▶ **YOUR INSTRUCTIONS**:
Only one stretch of the data is wanted: the line containing "R78Y beside target Leu112, Lys115 and Pro116.", the line containing "Binder Gln63, on", and every line between them, copied exactly.

▶ **TASK MATERIAL**:
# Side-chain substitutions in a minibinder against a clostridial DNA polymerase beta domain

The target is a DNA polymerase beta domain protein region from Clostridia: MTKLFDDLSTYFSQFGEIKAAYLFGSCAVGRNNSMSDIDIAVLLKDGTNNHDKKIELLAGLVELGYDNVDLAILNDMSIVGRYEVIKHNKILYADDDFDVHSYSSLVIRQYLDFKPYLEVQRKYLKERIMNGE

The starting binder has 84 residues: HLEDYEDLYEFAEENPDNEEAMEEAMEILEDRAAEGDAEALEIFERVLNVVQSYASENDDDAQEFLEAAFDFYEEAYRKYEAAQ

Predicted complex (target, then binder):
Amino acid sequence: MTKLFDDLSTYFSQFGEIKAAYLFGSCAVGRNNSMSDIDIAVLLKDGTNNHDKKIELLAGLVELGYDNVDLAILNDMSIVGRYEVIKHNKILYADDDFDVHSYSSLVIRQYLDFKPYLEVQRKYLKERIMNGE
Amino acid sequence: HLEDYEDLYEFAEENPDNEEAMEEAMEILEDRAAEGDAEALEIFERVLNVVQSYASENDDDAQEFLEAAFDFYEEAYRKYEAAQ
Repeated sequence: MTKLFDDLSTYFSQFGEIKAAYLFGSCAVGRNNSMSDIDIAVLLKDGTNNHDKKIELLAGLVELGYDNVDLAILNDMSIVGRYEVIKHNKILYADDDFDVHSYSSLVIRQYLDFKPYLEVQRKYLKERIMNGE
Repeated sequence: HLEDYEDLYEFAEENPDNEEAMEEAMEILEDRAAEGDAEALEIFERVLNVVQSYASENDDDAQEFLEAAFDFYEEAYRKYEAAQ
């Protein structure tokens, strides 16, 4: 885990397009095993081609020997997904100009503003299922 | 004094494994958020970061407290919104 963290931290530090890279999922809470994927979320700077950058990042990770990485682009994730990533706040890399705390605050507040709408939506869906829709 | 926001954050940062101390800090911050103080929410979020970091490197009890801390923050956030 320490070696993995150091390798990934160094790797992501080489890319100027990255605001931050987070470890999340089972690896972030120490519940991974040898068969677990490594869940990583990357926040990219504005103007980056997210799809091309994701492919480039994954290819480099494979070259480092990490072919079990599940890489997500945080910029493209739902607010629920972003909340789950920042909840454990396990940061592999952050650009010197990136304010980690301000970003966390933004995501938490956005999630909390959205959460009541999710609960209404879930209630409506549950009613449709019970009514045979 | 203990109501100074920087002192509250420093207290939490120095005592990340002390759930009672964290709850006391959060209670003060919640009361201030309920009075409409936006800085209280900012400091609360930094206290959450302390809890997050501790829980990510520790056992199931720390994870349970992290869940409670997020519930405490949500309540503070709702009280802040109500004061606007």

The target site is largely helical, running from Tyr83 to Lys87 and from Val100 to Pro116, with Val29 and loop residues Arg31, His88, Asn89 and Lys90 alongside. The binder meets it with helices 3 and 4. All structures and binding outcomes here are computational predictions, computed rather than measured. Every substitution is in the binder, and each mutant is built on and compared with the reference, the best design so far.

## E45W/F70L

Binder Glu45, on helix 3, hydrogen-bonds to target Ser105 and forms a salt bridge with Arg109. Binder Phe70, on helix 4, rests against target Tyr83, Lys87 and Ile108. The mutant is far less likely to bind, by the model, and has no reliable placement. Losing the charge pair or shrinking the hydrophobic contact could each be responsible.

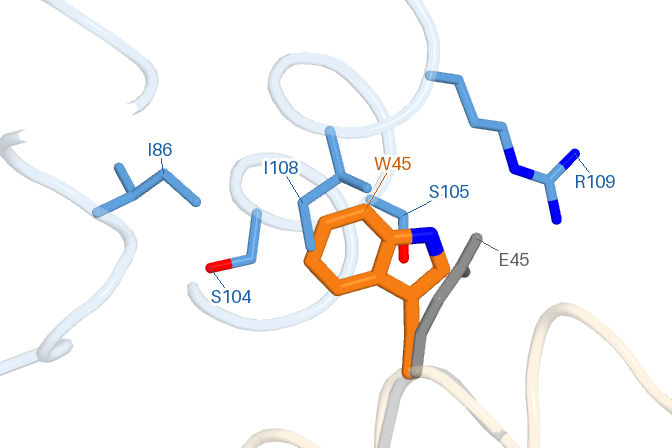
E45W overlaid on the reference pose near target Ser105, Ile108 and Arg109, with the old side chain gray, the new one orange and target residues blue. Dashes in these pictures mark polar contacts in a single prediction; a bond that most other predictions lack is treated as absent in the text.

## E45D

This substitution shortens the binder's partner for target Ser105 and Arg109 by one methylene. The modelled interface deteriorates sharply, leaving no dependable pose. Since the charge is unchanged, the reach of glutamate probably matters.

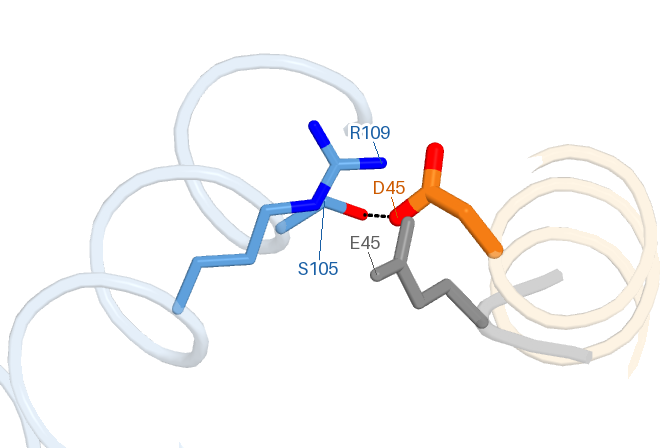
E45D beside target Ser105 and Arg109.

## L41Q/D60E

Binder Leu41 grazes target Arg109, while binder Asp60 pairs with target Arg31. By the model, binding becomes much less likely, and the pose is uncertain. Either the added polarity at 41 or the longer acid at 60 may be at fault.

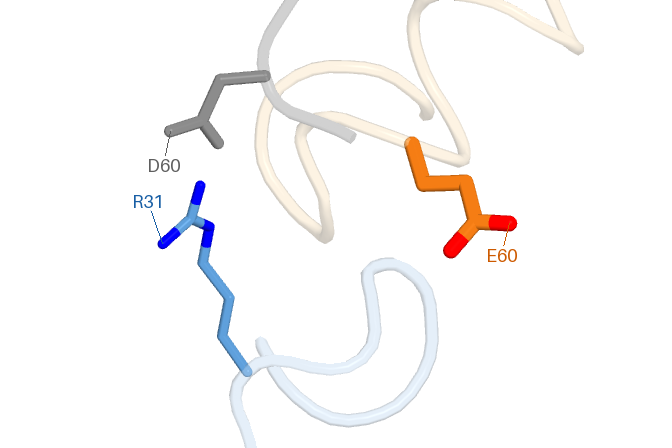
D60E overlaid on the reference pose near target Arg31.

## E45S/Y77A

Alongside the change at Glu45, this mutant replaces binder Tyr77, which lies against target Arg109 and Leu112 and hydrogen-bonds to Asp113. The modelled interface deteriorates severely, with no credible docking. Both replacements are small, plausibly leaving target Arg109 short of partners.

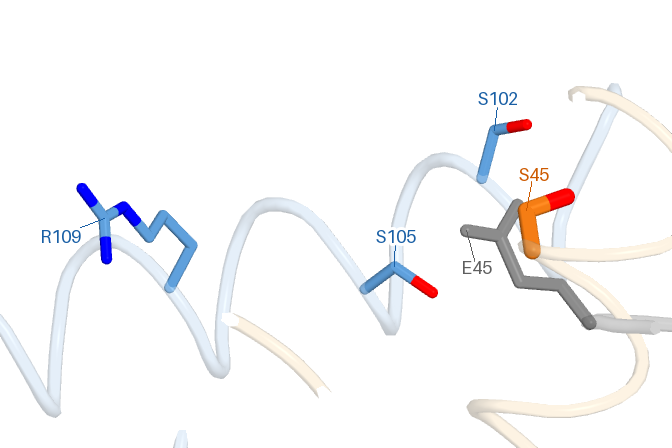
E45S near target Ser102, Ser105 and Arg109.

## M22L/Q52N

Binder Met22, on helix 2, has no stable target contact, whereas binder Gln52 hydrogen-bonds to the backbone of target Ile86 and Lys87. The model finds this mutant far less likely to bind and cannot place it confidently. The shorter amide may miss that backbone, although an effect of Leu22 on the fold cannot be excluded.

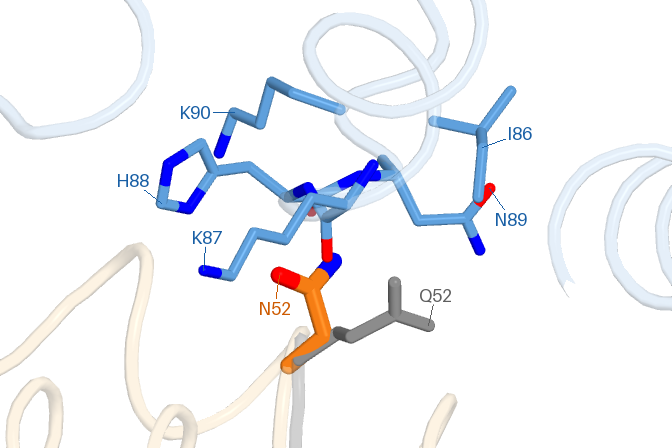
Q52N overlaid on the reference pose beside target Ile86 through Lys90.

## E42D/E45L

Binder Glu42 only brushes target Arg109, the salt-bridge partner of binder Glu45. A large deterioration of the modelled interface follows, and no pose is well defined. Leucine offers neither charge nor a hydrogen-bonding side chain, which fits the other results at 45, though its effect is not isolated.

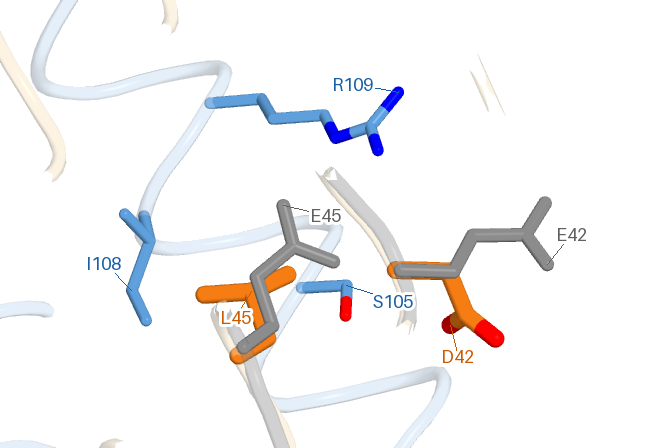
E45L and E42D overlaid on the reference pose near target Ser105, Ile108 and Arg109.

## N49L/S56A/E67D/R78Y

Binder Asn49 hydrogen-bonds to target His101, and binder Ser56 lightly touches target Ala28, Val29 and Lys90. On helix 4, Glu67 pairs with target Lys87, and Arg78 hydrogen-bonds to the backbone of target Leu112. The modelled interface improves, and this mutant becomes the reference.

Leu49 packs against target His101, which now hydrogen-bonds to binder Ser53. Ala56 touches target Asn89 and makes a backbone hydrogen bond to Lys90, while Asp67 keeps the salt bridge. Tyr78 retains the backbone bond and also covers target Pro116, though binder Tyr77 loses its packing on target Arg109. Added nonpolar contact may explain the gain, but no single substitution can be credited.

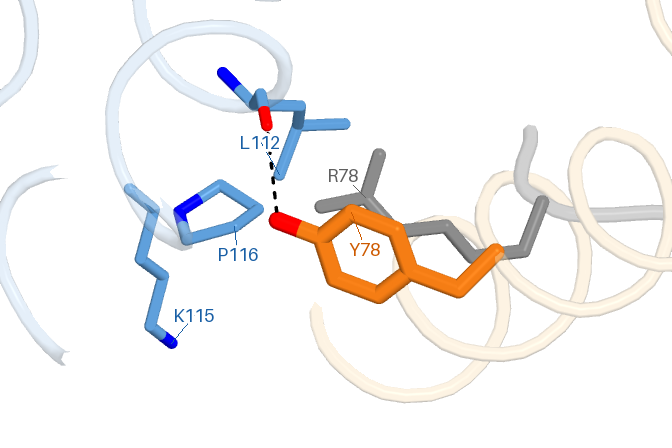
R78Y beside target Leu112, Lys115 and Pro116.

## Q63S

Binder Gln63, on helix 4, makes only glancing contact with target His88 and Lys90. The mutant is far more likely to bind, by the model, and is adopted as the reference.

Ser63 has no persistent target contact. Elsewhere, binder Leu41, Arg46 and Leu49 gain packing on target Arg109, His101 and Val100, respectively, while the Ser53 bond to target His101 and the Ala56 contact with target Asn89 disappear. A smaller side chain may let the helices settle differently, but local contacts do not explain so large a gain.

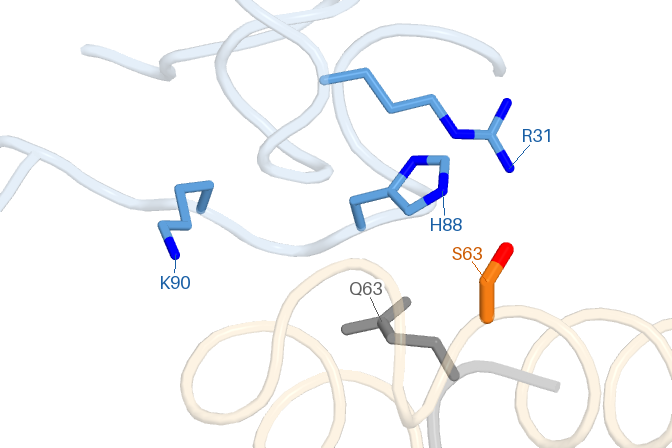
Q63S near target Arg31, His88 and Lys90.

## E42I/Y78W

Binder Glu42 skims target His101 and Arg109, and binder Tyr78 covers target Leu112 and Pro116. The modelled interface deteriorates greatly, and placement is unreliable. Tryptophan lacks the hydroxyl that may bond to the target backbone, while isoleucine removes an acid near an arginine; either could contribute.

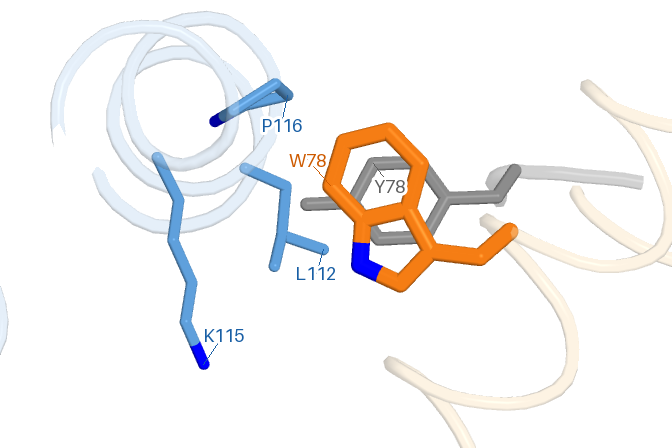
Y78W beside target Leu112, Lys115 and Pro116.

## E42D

▶ **THE ANSWER**:
R78Y beside target Leu112, Lys115 and Pro116.

## Q63S

Binder Gln63, on helix 4, makes only glancing contact with target His88 and Lys90. The mutant is far more likely to bind, by the model, and is adopted as the reference.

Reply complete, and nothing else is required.